*What needs to be done:*
Could the entries below be transcribed word for word, with the pictures omitted?

*Stored records:*
>>>

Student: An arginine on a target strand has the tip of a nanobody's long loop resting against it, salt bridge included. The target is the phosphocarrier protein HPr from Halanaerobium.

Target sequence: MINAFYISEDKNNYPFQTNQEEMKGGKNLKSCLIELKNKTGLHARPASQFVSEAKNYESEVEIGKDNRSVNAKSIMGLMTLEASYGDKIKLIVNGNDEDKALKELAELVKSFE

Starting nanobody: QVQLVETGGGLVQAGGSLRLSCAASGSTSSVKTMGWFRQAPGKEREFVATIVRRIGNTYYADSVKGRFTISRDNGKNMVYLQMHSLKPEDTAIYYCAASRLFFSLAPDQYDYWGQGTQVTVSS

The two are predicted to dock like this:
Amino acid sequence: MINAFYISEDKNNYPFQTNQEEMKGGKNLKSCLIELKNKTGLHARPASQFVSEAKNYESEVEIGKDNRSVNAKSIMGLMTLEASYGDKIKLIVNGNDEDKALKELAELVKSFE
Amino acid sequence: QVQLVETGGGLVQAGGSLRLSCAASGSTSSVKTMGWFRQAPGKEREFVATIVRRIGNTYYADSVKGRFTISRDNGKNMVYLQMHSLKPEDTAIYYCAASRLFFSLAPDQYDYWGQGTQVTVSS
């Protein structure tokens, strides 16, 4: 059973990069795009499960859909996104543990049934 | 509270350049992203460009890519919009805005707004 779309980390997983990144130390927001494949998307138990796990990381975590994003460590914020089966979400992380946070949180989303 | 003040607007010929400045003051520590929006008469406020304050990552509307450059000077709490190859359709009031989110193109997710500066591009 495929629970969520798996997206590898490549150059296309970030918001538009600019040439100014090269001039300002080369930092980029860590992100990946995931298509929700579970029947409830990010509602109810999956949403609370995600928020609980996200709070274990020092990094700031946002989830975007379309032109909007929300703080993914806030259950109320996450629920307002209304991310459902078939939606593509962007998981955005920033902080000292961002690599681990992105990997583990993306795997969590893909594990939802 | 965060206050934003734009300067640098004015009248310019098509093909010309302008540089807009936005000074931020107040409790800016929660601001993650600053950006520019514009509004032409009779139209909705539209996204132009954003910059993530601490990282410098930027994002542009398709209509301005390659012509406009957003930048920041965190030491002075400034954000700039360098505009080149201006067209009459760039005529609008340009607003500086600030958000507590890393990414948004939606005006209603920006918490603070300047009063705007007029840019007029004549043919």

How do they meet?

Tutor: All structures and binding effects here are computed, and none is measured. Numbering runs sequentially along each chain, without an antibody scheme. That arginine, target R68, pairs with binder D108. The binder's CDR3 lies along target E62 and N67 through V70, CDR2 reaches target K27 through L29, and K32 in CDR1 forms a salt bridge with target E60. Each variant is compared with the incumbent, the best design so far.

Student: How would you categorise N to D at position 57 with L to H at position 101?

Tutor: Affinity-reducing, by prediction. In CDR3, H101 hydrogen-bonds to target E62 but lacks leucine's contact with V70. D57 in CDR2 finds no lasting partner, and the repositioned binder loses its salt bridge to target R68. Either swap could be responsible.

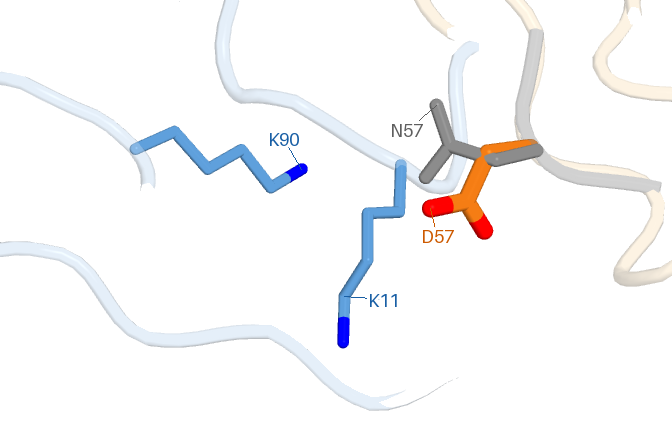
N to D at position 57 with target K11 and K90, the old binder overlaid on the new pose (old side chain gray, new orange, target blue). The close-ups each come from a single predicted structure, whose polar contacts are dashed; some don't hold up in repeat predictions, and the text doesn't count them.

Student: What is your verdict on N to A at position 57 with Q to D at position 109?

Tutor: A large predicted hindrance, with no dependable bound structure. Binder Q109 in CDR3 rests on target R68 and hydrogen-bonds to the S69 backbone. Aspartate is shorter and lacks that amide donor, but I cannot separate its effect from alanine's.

<<<

*Exercise answer:*
Student: An arginine on a target strand has the tip of a nanobody's long loop resting against it, salt bridge included. The target is the phosphocarrier protein HPr from Halanaerobium.

Target sequence: MINAFYISEDKNNYPFQTNQEEMKGGKNLKSCLIELKNKTGLHARPASQFVSEAKNYESEVEIGKDNRSVNAKSIMGLMTLEASYGDKIKLIVNGNDEDKALKELAELVKSFE

Starting nanobody: QVQLVETGGGLVQAGGSLRLSCAASGSTSSVKTMGWFRQAPGKEREFVATIVRRIGNTYYADSVKGRFTISRDNGKNMVYLQMHSLKPEDTAIYYCAASRLFFSLAPDQYDYWGQGTQVTVSS

The two are predicted to dock like this:
Amino acid sequence: MINAFYISEDKNNYPFQTNQEEMKGGKNLKSCLIELKNKTGLHARPASQFVSEAKNYESEVEIGKDNRSVNAKSIMGLMTLEASYGDKIKLIVNGNDEDKALKELAELVKSFE
Amino acid sequence: QVQLVETGGGLVQAGGSLRLSCAASGSTSSVKTMGWFRQAPGKEREFVATIVRRIGNTYYADSVKGRFTISRDNGKNMVYLQMHSLKPEDTAIYYCAASRLFFSLAPDQYDYWGQGTQVTVSS
């Protein structure tokens, strides 16, 4: 059973990069795009499960859909996104543990049934 | 509270350049992203460009890519919009805005707004 779309980390997983990144130390927001494949998307138990796990990381975590994003460590914020089966979400992380946070949180989303 | 003040607007010929400045003051520590929006008469406020304050990552509307450059000077709490190859359709009031989110193109997710500066591009 495929629970969520798996997206590898490549150059296309970030918001538009600019040439100014090269001039300002080369930092980029860590992100990946995931298509929700579970029947409830990010509602109810999956949403609370995600928020609980996200709070274990020092990094700031946002989830975007379309032109909007929300703080993914806030259950109320996450629920307002209304991310459902078939939606593509962007998981955005920033902080000292961002690599681990992105990997583990993306795997969590893909594990939802 | 965060206050934003734009300067640098004015009248310019098509093909010309302008540089807009936005000074931020107040409790800016929660601001993650600053950006520019514009509004032409009779139209909705539209996204132009954003910059993530601490990282410098930027994002542009398709209509301005390659012509406009957003930048920041965190030491002075400034954000700039360098505009080149201006067209009459760039005529609008340009607003500086600030958000507590890393990414948004939606005006209603920006918490603070300047009063705007007029840019007029004549043919």

How do they meet?

Tutor: All structures and binding effects here are computed, and none is measured. Numbering runs sequentially along each chain, without an antibody scheme. That arginine, target R68, pairs with binder D108. The binder's CDR3 lies along target E62 and N67 through V70, CDR2 reaches target K27 through L29, and K32 in CDR1 forms a salt bridge with target E60. Each variant is compared with the incumbent, the best design so far.

Student: How would you categorise N to D at position 57 with L to H at position 101?

Tutor: Affinity-reducing, by prediction. In CDR3, H101 hydrogen-bonds to target E62 but lacks leucine's contact with V70. D57 in CDR2 finds no lasting partner, and the repositioned binder loses its salt bridge to target R68. Either swap could be responsible.

N to D at position 57 with target K11 and K90, the old binder overlaid on the new pose (old side chain gray, new orange, target blue). The close-ups each come from a single predicted structure, whose polar contacts are dashed; some don't hold up in repeat predictions, and the text doesn't count them.

Student: What is your verdict on N to A at position 57 with Q to D at position 109?

Tutor: A large predicted hindrance, with no dependable bound structure. Binder Q109 in CDR3 rests on target R68 and hydrogen-bonds to the S69 backbone. Aspartate is shorter and lacks that amide donor, but I cannot separate its effect from alanine's.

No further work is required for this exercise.